Experimental program
Comparison scheme
Effect test

Embodiment 1

[0051] Such as Figure 1-9 As shown, a device for auxiliary surgical suturing thread entry and exit, including an outer sleeve, a needle core and a guide needle, the outer sleeve includes a sleeve cap (2) and a hollow sleeve (3), and the upper hole of the sleeve cap (2) (1) It penetrates up and down with the lower hole (4) of the sleeve (3); the needle core includes the needle core cap (5), the needle core body (6) and the needle point (7), and the bottom end of the needle core body (6) is The needle point (7), the top of the needle core body (6) is the needle core cap (5); the lead needle includes a needle bar (8) and a coil (9), and the needle bar (8) and the coil (9) are fixedly connected.

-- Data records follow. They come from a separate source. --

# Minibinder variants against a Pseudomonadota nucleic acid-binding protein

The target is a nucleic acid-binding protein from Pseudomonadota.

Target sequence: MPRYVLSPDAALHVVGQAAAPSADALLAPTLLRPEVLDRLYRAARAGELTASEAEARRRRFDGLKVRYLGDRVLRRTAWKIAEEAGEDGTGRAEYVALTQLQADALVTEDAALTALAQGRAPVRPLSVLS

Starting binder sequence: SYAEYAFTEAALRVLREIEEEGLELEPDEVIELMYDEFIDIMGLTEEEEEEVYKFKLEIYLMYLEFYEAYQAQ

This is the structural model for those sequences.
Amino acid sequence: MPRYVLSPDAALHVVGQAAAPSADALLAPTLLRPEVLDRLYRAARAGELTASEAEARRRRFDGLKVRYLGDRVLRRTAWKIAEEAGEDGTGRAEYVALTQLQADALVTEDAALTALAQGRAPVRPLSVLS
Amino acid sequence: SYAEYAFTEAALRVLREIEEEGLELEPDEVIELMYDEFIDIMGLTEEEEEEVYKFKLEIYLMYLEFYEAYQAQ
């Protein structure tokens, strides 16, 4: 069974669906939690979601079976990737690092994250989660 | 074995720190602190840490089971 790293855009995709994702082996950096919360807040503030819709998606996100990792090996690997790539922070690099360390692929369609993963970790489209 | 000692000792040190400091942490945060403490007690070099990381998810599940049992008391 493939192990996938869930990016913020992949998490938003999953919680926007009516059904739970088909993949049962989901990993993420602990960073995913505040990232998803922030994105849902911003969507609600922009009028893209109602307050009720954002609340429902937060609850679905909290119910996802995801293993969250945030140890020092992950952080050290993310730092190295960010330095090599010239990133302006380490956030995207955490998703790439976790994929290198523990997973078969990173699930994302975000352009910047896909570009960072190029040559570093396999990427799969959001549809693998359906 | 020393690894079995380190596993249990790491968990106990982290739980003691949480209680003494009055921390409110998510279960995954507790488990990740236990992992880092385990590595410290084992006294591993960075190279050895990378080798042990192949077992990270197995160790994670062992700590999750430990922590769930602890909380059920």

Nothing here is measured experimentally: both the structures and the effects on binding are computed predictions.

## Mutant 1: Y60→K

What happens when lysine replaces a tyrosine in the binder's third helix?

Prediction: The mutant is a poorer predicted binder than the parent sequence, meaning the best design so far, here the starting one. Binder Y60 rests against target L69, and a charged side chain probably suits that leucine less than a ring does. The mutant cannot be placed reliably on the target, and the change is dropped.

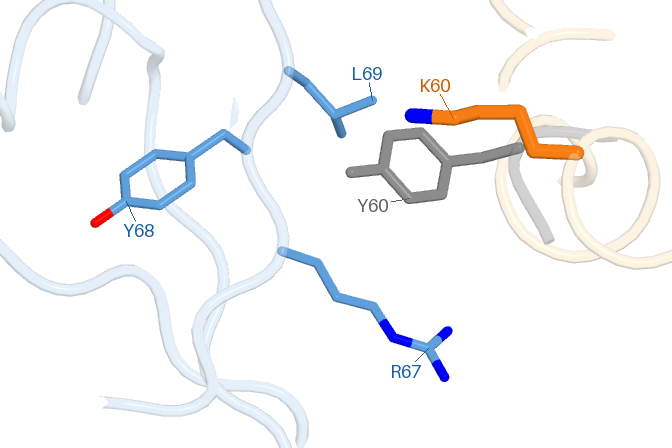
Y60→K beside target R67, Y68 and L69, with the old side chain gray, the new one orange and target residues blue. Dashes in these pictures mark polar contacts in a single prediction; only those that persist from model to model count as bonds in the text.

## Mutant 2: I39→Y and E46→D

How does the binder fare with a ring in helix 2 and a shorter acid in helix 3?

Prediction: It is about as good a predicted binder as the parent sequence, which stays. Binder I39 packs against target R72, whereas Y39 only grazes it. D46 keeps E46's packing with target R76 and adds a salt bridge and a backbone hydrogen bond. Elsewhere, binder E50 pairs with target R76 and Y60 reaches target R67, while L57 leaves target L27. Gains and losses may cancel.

[0052] Among them, the lower hole (4) of the sleeve (3) is 0° to the horizontal plane; the needle point (7) is a cone structure; the upper part of the core cap (5) is a hollow cylinder structure, and the core cap (5) The lower part is a hollow circular platform structure; the upper par...

Embodiment 2

[0063] Such as Figure 10 As shown, a device for assisting surgical suture entry and exit, including an outer sleeve, a needle core and a guide needle, the outer sleeve includes a sleeve cap (2) and a hollow sleeve (3); the upper hole of the sleeve cap (2) (1) is connected up and down with the lower hole (4) of the casing (3); the lower hole (4) of the casing (3) is 45° to the horizontal plane. Other structures are with embodiment 1.

Embodiment 3

[0065] Such as Figure 11 As shown, an auxiliary surgical suture thread entry and exit device includes an outer sleeve, a needle core and a guide needle. The needle core includes a needle core cap (5), a needle core body (6) and a needle point (7); the needle point (7) is The cross-section is a cylindrical structure with a slope of 45 degrees. Other structures are with embodiment 1.

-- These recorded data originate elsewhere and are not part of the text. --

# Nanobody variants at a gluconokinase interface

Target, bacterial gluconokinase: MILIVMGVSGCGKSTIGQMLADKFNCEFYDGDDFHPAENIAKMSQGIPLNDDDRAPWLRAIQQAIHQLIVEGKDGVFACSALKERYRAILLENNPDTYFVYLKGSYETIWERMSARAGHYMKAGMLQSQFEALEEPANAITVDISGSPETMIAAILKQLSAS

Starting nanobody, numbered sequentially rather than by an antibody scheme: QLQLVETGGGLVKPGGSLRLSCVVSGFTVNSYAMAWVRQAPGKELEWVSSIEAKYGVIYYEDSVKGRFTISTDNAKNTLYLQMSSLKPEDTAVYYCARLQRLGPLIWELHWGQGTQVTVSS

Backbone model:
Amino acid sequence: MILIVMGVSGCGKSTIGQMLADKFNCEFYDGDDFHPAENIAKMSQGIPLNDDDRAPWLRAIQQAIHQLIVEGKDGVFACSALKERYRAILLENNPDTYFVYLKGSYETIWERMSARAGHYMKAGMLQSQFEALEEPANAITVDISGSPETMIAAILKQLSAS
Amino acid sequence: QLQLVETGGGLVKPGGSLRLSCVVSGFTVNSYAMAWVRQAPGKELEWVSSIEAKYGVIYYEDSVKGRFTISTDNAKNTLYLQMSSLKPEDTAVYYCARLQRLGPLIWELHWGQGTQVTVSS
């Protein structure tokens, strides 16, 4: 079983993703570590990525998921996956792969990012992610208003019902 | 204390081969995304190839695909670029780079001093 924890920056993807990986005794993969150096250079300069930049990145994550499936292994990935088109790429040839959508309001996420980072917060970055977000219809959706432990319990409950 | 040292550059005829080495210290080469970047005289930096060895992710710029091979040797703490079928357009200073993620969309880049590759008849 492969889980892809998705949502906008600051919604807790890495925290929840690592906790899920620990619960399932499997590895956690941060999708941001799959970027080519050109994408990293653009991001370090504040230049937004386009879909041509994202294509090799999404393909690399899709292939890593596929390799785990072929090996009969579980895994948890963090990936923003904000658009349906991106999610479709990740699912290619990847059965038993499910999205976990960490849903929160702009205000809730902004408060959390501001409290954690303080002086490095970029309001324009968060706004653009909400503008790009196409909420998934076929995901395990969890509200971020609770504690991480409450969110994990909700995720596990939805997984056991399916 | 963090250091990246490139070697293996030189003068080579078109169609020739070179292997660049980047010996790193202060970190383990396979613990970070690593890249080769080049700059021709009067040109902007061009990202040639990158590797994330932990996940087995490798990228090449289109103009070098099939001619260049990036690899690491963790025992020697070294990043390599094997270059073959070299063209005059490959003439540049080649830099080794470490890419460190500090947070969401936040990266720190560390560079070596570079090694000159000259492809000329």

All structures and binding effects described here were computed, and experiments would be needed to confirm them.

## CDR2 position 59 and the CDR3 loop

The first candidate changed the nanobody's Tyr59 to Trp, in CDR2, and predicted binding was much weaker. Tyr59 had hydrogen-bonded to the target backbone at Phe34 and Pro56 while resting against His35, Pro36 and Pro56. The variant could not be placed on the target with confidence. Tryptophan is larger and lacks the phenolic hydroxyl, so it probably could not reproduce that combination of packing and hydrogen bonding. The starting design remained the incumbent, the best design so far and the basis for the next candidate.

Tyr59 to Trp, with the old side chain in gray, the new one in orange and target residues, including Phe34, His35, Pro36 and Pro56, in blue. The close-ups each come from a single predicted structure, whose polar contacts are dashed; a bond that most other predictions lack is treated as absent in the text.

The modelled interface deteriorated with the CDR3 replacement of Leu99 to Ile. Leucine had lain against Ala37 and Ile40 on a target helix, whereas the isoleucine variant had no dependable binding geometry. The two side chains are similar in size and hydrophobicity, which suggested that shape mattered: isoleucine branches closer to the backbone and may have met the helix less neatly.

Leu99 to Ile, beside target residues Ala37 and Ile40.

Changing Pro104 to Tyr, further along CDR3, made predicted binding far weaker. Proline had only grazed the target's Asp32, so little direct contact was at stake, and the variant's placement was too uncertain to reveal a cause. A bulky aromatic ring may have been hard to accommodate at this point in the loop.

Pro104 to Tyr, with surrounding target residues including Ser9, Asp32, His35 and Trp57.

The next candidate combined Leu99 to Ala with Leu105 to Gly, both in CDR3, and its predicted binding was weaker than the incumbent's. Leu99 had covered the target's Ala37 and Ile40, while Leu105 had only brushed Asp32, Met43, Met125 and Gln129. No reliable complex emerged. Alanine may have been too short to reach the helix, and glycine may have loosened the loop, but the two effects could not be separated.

[0066] Such as Figure 1~9 As shown, the simple and safe new method under direct vision is used to replace the old method which is cumbersome and easy to accidentally injure patients and operators under blind vision; that is, insert the needle core into the outer cannula and pierce the ribs of the chest wall. The gap enters the thoracic cavity; after removing the needle core, insert the needle bar and introduce the surgical suture into the thoracic cavity; draw the needle exit point on the opposite side of the incision to insert the outer cannula and the guide needle, and put the surgical sutur...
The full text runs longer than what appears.